**Instructions for the task:** Return each line in the records below that includes "shorter".

**Source records:**
============
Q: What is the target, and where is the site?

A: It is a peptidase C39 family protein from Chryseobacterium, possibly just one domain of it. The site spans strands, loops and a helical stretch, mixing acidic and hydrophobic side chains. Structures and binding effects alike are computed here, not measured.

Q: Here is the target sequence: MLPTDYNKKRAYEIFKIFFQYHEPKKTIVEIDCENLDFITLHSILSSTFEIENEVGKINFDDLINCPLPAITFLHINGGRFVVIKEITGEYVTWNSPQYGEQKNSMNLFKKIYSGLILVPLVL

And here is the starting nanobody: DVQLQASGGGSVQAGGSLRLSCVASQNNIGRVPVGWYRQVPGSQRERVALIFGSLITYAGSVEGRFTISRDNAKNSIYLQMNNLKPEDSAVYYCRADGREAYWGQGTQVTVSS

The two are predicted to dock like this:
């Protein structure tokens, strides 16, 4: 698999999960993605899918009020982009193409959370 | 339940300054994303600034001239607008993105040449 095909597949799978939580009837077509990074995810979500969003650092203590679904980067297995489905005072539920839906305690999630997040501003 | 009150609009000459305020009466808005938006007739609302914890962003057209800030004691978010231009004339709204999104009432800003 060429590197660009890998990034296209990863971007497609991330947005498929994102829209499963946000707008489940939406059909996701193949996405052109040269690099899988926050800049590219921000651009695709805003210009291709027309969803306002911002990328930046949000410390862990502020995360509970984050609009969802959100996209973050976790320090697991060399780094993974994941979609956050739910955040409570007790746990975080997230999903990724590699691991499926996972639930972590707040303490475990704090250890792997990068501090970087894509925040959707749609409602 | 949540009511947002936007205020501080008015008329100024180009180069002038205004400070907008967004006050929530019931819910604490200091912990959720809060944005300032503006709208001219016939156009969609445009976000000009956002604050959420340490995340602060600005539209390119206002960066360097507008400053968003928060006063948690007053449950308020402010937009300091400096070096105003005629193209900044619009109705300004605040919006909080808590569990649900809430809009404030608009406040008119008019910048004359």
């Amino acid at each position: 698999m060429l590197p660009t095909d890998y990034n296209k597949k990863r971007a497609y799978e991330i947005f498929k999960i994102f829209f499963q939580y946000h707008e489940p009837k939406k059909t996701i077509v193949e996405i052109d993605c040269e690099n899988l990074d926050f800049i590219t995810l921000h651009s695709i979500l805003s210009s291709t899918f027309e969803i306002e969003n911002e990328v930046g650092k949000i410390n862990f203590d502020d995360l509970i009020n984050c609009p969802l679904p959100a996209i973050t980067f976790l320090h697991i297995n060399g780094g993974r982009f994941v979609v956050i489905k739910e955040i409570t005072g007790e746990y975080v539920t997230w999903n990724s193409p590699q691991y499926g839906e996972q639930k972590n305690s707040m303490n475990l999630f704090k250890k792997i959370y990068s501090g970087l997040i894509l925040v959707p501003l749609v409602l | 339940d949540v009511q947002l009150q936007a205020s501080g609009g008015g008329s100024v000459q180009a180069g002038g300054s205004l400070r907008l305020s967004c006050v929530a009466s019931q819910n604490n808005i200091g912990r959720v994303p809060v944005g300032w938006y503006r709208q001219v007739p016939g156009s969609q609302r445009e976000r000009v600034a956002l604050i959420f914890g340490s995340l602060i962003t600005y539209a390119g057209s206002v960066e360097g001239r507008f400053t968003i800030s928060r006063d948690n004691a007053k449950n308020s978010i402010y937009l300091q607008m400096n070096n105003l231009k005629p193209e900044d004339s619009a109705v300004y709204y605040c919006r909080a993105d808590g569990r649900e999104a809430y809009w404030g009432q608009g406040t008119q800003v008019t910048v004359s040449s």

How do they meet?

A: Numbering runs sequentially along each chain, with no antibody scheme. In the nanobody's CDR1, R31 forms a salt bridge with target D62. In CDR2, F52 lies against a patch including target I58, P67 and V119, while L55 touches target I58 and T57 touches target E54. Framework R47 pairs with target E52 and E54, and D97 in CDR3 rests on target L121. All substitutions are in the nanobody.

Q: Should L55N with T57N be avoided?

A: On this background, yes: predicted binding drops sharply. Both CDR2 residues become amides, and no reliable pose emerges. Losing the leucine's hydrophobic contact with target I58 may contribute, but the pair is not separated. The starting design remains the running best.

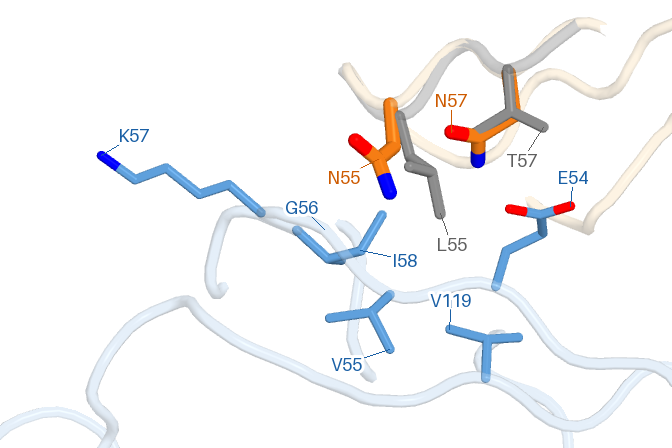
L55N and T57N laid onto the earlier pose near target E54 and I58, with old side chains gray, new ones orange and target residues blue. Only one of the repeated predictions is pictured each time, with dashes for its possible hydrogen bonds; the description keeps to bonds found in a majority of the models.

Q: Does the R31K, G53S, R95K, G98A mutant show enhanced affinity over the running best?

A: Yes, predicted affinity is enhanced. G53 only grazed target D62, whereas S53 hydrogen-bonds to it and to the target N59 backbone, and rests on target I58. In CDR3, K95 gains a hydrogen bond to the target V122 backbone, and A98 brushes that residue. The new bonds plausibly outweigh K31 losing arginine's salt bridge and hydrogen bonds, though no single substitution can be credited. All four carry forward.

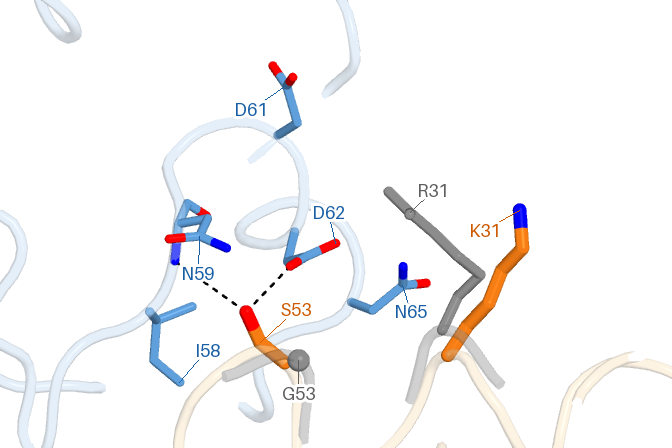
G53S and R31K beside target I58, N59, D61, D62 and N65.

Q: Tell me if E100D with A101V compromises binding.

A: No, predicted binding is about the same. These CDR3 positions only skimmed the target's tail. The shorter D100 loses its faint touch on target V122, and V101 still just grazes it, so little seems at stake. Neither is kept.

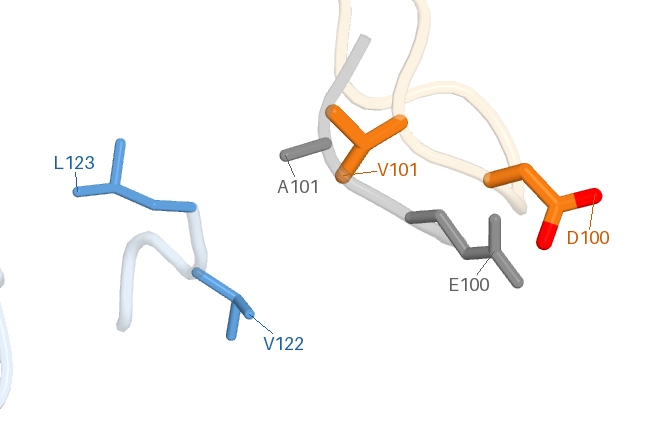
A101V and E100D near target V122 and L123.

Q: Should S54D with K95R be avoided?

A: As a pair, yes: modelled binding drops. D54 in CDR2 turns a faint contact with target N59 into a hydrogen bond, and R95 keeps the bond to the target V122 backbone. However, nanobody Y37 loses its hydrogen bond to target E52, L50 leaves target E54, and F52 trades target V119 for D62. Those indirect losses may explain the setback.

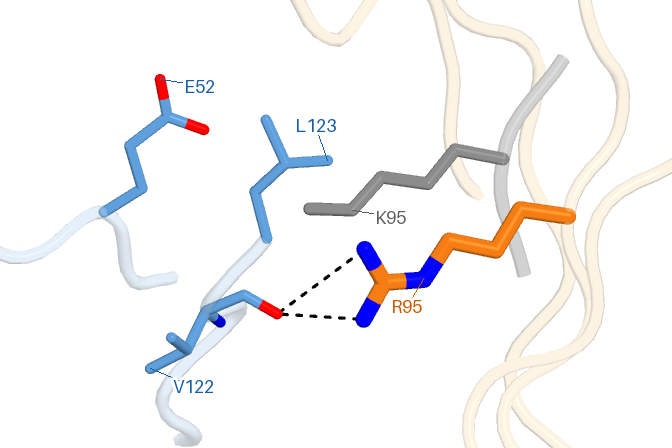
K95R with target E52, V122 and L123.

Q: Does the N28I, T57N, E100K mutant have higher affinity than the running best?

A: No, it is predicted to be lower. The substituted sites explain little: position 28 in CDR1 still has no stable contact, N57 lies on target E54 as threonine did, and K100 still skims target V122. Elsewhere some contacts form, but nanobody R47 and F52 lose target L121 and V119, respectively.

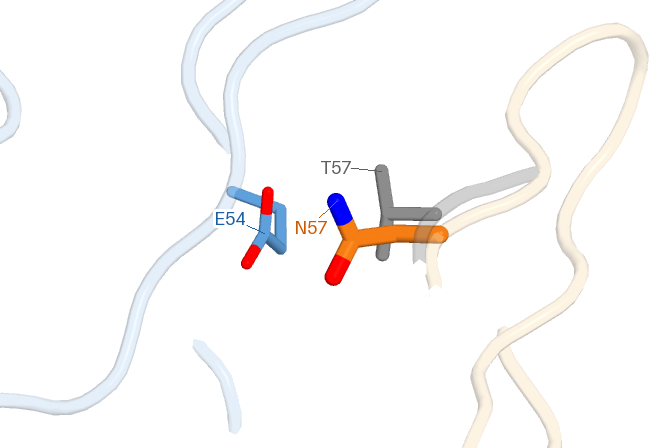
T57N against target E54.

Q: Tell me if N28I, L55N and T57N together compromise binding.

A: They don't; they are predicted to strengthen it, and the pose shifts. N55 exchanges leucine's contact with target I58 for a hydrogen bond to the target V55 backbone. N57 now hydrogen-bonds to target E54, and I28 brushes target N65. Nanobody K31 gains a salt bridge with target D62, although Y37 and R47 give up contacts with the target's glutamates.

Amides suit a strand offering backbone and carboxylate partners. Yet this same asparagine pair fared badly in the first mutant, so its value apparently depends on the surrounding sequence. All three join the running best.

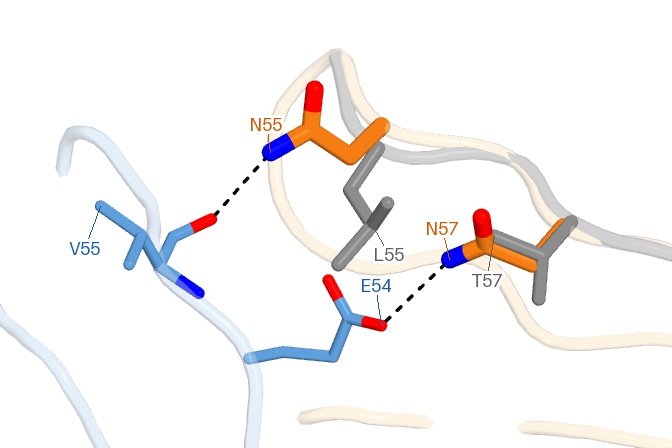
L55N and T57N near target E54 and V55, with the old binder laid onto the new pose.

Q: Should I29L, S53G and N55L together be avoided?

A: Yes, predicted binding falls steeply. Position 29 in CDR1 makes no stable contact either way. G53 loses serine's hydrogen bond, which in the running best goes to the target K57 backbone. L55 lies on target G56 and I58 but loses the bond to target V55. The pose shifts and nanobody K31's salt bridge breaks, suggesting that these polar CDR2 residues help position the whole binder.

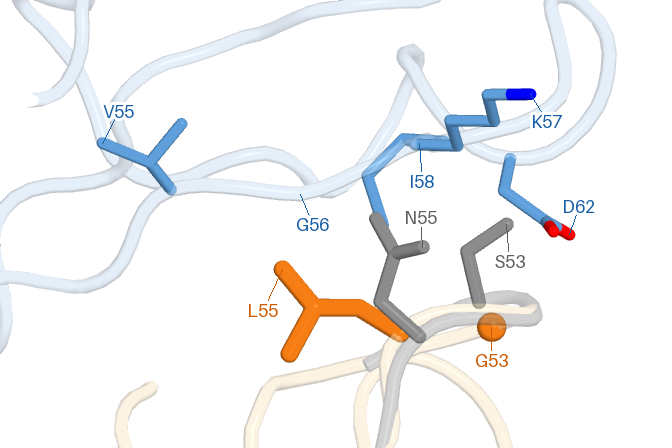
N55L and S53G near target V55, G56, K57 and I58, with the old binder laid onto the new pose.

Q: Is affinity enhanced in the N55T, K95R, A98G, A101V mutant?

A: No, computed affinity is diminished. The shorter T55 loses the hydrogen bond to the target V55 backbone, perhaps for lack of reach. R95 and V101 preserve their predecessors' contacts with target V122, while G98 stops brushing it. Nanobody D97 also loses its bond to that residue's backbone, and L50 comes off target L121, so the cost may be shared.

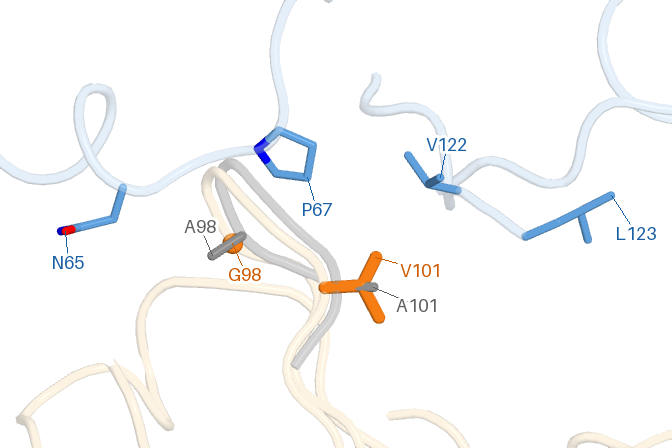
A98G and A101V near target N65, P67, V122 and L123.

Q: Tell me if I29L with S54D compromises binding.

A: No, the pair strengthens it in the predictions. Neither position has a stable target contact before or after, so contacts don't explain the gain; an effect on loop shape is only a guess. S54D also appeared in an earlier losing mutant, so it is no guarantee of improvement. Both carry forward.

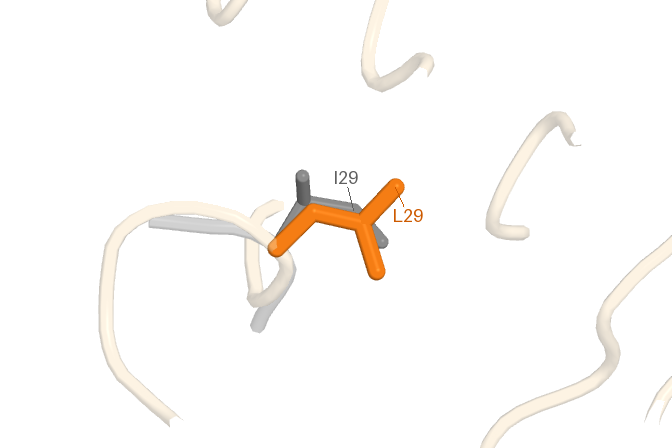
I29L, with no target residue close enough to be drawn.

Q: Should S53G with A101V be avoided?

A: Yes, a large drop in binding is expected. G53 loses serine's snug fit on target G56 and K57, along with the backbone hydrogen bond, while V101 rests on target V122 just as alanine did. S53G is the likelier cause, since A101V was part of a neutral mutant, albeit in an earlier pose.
============
**Completed exercise:**
A: No, predicted binding is about the same. These CDR3 positions only skimmed the target's tail. The shorter D100 loses its faint touch on target V122, and V101 still just grazes it, so little seems at stake. Neither is kept.
A: No, computed affinity is diminished. The shorter T55 loses the hydrogen bond to the target V55 backbone, perhaps for lack of reach. R95 and V101 preserve their predecessors' contacts with target V122, while G98 stops brushing it. Nanobody D97 also loses its bond to that residue's backbone, and L50 comes off target L121, so the cost may be shared.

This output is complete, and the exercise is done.